Light pollution by greenhouses is a hot topic worldwide and horticultural screening installers and shading and screening manufacturers are developing all kinds of solutions to keep the light emissions as low as possible. Next to lowering the impact for the local residents and the environment, it is also very important to inform the public about measures that are being taken. The UK greenhouse cluster at Thanet Earth recently made a statement on their website to inform local residents about the steps that are taken by the growers to keep light pollution as low as possible.

"We do always look to maintain open and effective lines of communication with local residents and we’re happy to answer their questions on all aspects of our work", said Judy Whittaker, communications manager at Fresca Group. "We are also active through Twitter and have put a statement online as an easy reference point for people."

Thanet Earth's Statement:

Growing tomatoes under lights


"We don’t want to have a negative impact on our community through light pollution so we use a system of blinds in the glasshouses. The blinds also prevent us from being a visual distraction to local air traffic and mean that the light is focused down onto the crop, not wasted out through the roof or the sides of the greenhouse.

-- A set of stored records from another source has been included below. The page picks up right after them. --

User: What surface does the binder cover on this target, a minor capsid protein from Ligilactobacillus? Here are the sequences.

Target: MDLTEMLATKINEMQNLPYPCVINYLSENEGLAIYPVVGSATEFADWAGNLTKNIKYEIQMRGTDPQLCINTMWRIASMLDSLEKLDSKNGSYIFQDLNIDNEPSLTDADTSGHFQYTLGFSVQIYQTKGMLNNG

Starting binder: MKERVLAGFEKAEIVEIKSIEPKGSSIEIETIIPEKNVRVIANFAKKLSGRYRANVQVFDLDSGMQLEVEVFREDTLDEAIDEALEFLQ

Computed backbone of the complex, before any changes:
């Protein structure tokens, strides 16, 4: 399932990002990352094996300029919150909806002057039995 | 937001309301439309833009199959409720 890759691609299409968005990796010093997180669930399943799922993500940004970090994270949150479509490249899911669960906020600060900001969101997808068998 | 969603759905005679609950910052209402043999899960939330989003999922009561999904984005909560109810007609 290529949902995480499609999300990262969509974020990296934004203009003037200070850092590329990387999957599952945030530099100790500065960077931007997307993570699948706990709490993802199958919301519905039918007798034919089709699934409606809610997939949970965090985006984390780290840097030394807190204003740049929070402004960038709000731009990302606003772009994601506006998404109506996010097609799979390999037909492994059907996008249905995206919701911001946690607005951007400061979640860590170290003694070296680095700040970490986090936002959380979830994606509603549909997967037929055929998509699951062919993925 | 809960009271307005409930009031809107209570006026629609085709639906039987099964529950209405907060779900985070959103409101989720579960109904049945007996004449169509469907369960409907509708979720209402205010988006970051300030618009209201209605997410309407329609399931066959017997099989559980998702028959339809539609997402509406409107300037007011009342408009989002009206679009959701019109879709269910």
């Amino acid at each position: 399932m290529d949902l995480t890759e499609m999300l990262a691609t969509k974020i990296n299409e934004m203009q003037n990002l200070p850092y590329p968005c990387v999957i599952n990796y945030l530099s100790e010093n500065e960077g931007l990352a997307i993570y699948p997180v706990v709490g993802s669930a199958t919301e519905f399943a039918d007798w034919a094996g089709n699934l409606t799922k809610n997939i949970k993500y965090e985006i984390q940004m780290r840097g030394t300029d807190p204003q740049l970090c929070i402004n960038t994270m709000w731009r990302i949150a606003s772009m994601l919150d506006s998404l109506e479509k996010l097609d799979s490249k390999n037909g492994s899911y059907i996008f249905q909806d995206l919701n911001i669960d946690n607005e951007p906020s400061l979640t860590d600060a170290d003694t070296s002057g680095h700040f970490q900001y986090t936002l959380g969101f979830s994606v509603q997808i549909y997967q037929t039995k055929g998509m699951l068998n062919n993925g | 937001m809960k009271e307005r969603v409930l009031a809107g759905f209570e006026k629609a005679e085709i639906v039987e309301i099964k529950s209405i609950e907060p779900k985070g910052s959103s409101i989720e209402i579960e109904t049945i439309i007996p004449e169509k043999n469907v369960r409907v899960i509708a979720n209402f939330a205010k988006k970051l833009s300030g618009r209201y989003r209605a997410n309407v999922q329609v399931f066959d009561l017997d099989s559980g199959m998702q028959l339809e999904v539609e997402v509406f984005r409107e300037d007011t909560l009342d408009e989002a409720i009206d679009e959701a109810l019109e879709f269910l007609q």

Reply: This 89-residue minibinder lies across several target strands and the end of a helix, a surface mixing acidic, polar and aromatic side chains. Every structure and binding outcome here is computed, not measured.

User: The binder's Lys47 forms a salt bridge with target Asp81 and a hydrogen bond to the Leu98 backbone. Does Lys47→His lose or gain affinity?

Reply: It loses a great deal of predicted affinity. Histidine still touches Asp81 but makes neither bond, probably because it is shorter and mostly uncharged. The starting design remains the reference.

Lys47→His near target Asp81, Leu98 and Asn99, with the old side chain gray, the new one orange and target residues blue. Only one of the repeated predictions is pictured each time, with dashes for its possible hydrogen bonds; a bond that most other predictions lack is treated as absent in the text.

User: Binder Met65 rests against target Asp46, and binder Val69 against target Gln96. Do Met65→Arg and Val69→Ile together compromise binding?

The manufacture of these blinds is extremely precise, and the maximum coverage possible is provided. For ventilation purposes we have to leave tiny gaps where the blinds meet. Despite taking every possible measure to minimise escaping light, even when the blinds are fully closed we estimate that approximately 2% of area is uncovered."



"In our experience of growing in this way at Thanet Earth since 2009, in most weather conditions this has a barely discernible effect on the night sky. However, when a heavy, low mist covers the site then we seem to suffer from a clearly visible night glow from the lit glasshouses. We have consulted experts in this field who have confirmed that this is caused by that small amount of escaping light being trapped and reflected repeatedly, thereby having a magnifying effect.

Regrettably, we are powerless to change the prevailing weather conditions, and to switch the lights off on such mornings would have a catastrophic effect on our plant health. We have a monitoring programme in place to capture data around the frequency of these mist days, and we are working with the blind manufacturers to test other products and technologies which might help alleviate the problem."